O texto segue para o Senado, onde também deverá ser votado
em dois turnos.
O Orçamento impositivo já havia sido aprovado em primeiro
turno pelos deputados, no último dia 13 de agosto, com 378 votos
"sim", 48 "não" e 13 abstenções. Se houver alterações no
Senado, o texto deverá voltar a ser votado na Câmara e só será promulgado quando
houver uma versão consensual entre senadores e deputados.
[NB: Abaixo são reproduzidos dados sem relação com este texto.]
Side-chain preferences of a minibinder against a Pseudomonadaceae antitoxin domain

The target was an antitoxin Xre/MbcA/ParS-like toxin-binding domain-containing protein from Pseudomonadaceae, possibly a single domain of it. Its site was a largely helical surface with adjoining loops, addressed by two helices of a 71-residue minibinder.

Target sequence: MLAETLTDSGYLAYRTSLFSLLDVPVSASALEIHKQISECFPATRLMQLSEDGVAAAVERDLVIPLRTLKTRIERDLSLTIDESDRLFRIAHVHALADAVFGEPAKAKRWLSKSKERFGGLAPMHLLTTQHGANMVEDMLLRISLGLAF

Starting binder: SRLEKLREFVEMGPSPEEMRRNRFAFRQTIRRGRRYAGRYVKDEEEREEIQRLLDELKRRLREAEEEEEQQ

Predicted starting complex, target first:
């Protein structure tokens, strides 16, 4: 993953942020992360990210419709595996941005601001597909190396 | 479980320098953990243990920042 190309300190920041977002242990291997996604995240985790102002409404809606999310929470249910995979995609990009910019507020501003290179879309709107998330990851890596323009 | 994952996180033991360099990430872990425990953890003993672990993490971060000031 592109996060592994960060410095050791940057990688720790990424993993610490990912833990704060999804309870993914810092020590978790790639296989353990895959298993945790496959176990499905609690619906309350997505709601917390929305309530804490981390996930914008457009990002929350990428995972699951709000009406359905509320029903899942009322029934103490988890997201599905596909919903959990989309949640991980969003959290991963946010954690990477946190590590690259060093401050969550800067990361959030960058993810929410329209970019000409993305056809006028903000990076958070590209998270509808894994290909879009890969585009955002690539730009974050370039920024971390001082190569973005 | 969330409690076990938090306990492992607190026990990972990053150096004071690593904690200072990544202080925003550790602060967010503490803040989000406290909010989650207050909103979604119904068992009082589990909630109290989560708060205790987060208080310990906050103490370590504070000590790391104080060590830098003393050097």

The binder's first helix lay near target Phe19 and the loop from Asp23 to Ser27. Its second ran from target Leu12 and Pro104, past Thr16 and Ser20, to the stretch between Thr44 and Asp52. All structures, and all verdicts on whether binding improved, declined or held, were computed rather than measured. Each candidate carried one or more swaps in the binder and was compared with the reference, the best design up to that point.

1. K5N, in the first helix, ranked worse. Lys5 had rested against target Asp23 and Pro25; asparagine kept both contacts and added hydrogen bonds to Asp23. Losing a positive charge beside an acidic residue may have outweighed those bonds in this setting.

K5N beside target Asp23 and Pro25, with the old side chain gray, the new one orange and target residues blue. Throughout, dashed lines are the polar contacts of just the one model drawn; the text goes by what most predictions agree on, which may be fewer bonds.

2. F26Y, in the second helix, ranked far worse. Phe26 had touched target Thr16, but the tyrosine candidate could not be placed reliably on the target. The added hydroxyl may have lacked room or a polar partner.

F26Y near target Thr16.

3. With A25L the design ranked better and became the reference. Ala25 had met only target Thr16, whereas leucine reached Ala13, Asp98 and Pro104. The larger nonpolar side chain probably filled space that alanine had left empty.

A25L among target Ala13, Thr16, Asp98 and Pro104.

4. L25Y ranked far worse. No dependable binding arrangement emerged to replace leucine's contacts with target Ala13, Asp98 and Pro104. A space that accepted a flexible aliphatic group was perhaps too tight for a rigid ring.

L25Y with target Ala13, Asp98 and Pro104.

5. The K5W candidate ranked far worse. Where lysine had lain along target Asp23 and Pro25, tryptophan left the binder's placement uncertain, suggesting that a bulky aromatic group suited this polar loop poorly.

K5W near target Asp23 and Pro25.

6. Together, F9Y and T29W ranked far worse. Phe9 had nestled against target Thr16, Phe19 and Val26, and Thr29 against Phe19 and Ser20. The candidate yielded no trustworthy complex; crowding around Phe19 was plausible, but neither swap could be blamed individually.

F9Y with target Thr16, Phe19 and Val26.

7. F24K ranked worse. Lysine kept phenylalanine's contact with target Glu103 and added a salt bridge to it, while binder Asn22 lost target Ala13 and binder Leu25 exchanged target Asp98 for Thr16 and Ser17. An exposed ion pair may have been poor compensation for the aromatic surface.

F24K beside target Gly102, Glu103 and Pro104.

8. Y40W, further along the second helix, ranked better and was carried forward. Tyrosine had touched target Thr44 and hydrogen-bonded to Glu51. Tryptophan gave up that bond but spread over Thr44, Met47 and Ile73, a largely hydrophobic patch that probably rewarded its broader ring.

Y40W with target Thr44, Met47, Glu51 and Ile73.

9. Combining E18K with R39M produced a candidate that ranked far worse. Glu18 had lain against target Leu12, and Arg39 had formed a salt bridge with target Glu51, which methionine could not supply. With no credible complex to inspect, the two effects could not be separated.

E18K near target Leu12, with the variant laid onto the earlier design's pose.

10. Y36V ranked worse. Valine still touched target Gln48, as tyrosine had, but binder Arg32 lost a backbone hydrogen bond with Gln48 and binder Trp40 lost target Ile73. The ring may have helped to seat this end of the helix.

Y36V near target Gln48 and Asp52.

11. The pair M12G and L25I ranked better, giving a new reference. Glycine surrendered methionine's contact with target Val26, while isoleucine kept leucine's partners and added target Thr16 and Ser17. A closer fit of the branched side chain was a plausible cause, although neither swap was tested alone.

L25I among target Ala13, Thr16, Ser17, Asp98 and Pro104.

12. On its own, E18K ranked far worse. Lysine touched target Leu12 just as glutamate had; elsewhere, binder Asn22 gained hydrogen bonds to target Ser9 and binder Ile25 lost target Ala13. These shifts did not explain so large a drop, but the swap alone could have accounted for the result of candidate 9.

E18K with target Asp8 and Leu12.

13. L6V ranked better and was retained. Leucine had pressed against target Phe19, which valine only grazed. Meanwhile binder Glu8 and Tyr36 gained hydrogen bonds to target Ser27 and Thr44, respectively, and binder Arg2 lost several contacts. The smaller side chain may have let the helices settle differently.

O governo que, desde o início, anunciou ser contra a
proposta, pediu como contrapartida que parte dos recursos das emendas
parlamentares fosse destinada à saúde.
O texto da proposta prevê que o governo será obrigado a
pagar as emendas parlamentares individuais. Atualmente, o pagamento é
autorizativo, ou seja, o governo não tem obrigatoriedade de executar todas as
emendas previstas no Orçamento da União. Por isso, a PEC tem o nome de
"Orçamento impositivo".
De acordo com a PEC, até 1% da receita corrente líquida do
país (aproximadamente R$ 6,7 bilhões) será destinado, de forma obrigatória, às
emendas apresentadas ao Orçamento por deputados federais e senadores.
Se a proposta for promulgada, a estimativa é que cada
parlamentar tenha o direito de destinar entre R$ 11 milhões e 12 milhões por
ano às ações que definir como mais convenientes no Orçamento.